• _Instructions to follow_
From the material below, copy each line that holds the word "residues".

• _Data for review_
══════════

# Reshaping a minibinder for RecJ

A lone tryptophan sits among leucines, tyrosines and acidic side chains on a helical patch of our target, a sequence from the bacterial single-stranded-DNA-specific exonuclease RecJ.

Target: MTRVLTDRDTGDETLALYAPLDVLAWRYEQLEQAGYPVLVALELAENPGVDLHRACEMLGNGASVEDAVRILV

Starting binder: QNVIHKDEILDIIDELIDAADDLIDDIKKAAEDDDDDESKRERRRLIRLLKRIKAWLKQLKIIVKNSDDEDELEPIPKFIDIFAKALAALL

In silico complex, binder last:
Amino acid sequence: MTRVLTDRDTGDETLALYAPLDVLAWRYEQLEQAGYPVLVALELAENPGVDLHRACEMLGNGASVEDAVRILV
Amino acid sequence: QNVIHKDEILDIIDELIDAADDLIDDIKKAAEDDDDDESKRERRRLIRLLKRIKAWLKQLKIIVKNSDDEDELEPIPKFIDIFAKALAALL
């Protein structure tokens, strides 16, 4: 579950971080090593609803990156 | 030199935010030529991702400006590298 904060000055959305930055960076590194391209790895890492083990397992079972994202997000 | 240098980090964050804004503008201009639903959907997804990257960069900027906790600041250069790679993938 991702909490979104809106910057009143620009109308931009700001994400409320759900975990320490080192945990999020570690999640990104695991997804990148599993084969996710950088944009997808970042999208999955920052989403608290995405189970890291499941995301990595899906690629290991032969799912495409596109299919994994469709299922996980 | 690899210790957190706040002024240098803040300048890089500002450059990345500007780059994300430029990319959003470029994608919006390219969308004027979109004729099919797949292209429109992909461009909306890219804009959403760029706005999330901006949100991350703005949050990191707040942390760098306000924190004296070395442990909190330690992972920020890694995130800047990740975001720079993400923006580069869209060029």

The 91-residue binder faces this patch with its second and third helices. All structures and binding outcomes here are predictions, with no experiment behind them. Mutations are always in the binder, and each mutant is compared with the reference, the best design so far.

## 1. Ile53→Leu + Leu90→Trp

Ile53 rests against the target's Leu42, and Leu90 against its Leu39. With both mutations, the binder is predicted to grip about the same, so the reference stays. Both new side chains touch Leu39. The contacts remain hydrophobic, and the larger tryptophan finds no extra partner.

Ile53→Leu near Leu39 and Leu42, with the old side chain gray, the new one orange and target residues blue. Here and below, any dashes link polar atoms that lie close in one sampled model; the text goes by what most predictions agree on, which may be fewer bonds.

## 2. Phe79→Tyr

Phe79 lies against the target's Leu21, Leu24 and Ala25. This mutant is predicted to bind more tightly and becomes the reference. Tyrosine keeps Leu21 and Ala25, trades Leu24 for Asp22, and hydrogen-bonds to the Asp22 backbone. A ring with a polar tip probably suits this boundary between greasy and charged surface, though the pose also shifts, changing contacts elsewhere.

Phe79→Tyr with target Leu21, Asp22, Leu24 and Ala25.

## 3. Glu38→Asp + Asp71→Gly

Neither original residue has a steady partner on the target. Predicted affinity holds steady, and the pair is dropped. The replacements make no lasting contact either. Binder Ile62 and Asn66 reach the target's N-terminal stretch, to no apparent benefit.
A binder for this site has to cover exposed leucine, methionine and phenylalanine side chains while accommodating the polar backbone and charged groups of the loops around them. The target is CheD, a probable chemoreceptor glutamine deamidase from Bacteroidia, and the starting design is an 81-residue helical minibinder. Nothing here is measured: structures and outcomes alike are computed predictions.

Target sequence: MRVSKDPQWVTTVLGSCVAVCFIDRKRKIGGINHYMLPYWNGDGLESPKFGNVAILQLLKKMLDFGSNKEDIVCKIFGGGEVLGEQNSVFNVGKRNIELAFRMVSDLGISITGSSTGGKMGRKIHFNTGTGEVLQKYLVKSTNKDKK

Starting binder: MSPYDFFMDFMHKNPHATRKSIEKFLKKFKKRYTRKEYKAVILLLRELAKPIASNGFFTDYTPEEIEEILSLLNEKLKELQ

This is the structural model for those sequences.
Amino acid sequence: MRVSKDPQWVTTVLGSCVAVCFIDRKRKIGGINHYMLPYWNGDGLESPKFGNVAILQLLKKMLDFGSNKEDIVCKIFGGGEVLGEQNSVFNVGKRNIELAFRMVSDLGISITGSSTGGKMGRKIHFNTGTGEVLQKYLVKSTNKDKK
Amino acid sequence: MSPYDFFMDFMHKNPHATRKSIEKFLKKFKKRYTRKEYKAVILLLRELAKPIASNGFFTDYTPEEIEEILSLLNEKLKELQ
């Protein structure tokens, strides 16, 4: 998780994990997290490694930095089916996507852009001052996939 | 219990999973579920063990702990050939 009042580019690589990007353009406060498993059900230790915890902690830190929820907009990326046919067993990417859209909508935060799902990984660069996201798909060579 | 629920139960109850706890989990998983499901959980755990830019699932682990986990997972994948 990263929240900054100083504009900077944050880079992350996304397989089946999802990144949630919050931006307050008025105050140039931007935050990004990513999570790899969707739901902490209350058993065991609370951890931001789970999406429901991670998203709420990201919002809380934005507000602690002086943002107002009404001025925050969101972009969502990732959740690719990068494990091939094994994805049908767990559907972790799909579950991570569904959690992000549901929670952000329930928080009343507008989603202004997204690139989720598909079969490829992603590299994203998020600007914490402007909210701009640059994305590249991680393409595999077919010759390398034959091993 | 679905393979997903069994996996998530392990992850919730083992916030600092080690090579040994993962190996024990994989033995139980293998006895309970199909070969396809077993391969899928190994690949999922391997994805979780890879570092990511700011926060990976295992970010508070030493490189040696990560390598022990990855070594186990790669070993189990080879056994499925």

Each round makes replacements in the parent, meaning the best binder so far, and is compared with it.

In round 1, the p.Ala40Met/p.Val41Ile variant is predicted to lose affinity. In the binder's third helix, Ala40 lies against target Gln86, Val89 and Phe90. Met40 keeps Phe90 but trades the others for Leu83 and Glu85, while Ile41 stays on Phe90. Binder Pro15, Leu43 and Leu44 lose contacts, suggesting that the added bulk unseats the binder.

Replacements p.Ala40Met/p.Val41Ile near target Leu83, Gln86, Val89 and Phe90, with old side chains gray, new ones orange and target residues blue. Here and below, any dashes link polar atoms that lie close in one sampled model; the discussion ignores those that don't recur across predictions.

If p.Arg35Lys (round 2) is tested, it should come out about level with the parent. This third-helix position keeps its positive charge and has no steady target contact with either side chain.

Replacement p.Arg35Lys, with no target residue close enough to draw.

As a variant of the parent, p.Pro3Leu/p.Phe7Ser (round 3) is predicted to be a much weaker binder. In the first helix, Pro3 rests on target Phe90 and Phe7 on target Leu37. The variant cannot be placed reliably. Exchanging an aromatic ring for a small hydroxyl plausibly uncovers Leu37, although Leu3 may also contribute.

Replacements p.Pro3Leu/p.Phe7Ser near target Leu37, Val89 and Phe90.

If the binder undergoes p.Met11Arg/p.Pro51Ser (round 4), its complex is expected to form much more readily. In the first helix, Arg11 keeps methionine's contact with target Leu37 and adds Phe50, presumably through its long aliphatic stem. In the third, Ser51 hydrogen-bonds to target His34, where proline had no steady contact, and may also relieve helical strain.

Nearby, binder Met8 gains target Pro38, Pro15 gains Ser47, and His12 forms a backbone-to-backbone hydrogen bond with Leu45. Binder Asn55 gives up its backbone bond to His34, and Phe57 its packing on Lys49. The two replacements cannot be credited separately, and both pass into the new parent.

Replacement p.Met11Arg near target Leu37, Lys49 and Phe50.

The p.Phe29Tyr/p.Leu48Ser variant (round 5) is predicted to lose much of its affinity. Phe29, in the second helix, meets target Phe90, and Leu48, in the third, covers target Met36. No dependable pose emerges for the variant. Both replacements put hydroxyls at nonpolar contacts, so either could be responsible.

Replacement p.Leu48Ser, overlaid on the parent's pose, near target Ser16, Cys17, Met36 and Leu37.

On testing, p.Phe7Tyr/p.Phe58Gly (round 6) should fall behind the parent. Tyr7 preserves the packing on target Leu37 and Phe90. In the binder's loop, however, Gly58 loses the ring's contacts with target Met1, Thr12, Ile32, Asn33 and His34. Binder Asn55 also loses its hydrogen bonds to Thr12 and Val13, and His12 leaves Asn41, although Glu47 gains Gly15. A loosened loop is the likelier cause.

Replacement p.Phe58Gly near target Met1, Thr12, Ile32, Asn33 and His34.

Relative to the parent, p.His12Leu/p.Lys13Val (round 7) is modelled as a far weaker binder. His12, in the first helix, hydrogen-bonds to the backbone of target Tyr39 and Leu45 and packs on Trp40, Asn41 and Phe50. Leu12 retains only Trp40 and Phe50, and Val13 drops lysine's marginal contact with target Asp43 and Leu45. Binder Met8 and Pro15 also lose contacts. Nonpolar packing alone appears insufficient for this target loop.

══════════

• _Result for this exercise_
Ile53→Leu near Leu39 and Leu42, with the old side chain gray, the new one orange and target residues blue. Here and below, any dashes link polar atoms that lie close in one sampled model; the text goes by what most predictions agree on, which may be fewer bonds.
Replacements p.Ala40Met/p.Val41Ile near target Leu83, Gln86, Val89 and Phe90, with old side chains gray, new ones orange and target residues blue. Here and below, any dashes link polar atoms that lie close in one sampled model; the discussion ignores those that don't recur across predictions.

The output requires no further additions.